(Stored records):
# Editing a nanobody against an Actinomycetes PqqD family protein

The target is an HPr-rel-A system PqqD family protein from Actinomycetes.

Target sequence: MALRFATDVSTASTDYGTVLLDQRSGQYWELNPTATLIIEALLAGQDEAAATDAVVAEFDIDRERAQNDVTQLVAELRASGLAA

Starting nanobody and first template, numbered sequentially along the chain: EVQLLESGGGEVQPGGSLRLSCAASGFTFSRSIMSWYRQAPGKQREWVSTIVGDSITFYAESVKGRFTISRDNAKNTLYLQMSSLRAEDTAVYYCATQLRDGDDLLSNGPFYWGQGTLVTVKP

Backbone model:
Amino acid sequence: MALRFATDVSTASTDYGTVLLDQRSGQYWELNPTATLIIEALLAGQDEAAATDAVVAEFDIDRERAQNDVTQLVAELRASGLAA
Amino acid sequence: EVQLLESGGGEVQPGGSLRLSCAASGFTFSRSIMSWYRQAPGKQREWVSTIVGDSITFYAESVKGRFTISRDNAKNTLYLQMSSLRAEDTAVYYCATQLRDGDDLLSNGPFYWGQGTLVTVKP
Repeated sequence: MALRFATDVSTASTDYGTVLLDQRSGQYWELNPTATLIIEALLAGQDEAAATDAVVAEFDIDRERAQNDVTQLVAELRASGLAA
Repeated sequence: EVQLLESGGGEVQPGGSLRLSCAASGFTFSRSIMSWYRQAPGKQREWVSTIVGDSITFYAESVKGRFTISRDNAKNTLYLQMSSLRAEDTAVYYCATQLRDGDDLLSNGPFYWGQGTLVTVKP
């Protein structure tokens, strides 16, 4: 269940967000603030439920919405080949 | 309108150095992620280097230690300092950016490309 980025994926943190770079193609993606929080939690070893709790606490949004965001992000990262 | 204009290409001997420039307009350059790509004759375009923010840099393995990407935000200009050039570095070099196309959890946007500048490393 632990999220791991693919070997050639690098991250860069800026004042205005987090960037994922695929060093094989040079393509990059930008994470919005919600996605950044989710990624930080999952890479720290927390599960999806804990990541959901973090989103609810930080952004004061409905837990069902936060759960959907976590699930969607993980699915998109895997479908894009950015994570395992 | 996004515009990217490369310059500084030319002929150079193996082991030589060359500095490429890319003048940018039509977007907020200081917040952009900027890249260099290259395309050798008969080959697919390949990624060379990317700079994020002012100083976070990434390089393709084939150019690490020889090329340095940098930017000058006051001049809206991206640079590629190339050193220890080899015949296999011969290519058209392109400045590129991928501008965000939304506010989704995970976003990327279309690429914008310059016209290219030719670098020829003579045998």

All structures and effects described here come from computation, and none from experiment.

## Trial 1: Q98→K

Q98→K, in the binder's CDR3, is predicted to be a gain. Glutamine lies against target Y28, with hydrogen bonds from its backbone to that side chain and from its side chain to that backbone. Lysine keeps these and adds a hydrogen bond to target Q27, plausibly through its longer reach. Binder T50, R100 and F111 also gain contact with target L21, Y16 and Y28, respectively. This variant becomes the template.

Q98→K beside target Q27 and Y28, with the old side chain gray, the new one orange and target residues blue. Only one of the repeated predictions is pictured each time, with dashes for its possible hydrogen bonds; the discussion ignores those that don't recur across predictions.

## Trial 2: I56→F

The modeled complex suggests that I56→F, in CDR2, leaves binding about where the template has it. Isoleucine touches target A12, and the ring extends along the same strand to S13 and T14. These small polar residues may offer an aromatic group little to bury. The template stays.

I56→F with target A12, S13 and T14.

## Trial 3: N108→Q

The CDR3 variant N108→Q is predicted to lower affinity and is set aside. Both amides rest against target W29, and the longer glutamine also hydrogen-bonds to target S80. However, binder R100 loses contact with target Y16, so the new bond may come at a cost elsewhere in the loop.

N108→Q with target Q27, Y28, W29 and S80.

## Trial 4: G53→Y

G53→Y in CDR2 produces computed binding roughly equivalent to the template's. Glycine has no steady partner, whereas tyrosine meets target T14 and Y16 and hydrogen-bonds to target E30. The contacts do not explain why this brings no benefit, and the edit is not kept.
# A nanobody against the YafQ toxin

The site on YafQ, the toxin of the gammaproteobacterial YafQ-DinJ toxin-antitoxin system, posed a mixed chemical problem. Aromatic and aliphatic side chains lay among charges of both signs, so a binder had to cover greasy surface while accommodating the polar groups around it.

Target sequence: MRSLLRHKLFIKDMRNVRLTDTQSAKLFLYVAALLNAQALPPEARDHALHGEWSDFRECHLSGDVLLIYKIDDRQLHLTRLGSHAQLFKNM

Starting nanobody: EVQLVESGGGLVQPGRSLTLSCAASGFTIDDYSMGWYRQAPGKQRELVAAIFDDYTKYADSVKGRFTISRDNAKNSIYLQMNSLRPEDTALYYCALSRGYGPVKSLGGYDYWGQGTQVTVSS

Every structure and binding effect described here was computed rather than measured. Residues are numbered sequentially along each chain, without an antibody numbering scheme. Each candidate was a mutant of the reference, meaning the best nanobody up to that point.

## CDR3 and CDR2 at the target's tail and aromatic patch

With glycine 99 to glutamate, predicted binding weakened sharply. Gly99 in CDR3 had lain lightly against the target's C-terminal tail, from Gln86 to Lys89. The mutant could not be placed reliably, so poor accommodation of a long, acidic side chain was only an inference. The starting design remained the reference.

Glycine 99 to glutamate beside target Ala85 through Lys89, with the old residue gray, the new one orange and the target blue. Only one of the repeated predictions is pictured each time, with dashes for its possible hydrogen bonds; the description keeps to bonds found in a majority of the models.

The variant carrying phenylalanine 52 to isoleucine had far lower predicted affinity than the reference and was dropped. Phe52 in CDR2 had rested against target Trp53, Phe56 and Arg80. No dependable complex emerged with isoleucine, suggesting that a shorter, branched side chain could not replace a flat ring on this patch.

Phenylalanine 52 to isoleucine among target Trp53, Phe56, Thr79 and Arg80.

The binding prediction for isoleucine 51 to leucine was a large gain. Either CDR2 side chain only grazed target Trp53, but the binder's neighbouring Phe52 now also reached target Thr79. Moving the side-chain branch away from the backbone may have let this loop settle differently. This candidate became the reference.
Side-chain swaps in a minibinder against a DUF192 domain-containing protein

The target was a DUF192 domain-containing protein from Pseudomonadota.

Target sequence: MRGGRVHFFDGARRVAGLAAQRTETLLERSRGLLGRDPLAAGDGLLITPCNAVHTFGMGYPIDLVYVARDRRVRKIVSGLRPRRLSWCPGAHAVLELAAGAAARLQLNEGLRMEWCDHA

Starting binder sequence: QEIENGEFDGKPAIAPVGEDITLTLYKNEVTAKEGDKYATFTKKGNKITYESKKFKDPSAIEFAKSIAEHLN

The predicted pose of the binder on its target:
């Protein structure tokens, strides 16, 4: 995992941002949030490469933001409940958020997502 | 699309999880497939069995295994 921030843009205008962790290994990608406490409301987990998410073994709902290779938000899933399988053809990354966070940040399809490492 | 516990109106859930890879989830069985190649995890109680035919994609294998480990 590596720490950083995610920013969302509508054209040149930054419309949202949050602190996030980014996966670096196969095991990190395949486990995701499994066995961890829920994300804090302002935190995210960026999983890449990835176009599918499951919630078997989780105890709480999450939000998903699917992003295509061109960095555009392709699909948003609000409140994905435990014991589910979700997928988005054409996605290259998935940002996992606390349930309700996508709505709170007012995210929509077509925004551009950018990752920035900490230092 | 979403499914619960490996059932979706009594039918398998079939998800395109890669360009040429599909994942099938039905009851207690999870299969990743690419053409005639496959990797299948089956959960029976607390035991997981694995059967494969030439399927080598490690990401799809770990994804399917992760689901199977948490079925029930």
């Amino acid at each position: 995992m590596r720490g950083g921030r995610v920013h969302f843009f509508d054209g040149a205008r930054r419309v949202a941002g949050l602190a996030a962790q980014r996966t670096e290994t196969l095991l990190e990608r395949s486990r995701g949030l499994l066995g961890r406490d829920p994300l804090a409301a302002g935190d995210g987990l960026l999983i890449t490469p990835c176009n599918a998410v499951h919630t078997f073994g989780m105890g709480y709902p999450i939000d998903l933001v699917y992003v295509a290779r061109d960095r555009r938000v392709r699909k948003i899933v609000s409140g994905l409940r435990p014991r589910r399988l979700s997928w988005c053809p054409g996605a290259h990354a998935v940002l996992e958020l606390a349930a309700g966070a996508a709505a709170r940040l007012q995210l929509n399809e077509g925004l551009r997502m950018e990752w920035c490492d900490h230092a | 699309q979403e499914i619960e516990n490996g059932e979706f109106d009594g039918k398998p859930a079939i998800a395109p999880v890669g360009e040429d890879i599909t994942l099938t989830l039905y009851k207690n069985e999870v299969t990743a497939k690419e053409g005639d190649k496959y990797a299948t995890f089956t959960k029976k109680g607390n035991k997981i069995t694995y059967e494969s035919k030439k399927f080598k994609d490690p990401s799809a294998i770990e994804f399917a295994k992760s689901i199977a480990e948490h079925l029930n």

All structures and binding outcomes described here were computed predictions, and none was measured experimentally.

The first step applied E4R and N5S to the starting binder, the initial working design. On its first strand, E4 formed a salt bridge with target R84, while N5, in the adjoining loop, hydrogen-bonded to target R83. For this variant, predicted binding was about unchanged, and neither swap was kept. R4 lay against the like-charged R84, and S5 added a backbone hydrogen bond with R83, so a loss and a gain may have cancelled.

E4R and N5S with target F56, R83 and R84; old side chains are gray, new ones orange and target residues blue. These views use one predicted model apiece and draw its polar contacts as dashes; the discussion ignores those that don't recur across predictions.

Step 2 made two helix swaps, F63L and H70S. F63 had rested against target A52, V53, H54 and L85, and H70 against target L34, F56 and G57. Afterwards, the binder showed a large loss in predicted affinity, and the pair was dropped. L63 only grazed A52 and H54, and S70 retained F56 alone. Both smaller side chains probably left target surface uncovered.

(PROMPT): The answer consists of every line above in which the word "system" occurs.

(EXERCISE RESPONSE):
The target is an HPr-rel-A system PqqD family protein from Actinomycetes.
The site on YafQ, the toxin of the gammaproteobacterial YafQ-DinJ toxin-antitoxin system, posed a mixed chemical problem. Aromatic and aliphatic side chains lay among charges of both signs, so a binder had to cover greasy surface while accommodating the polar groups around it.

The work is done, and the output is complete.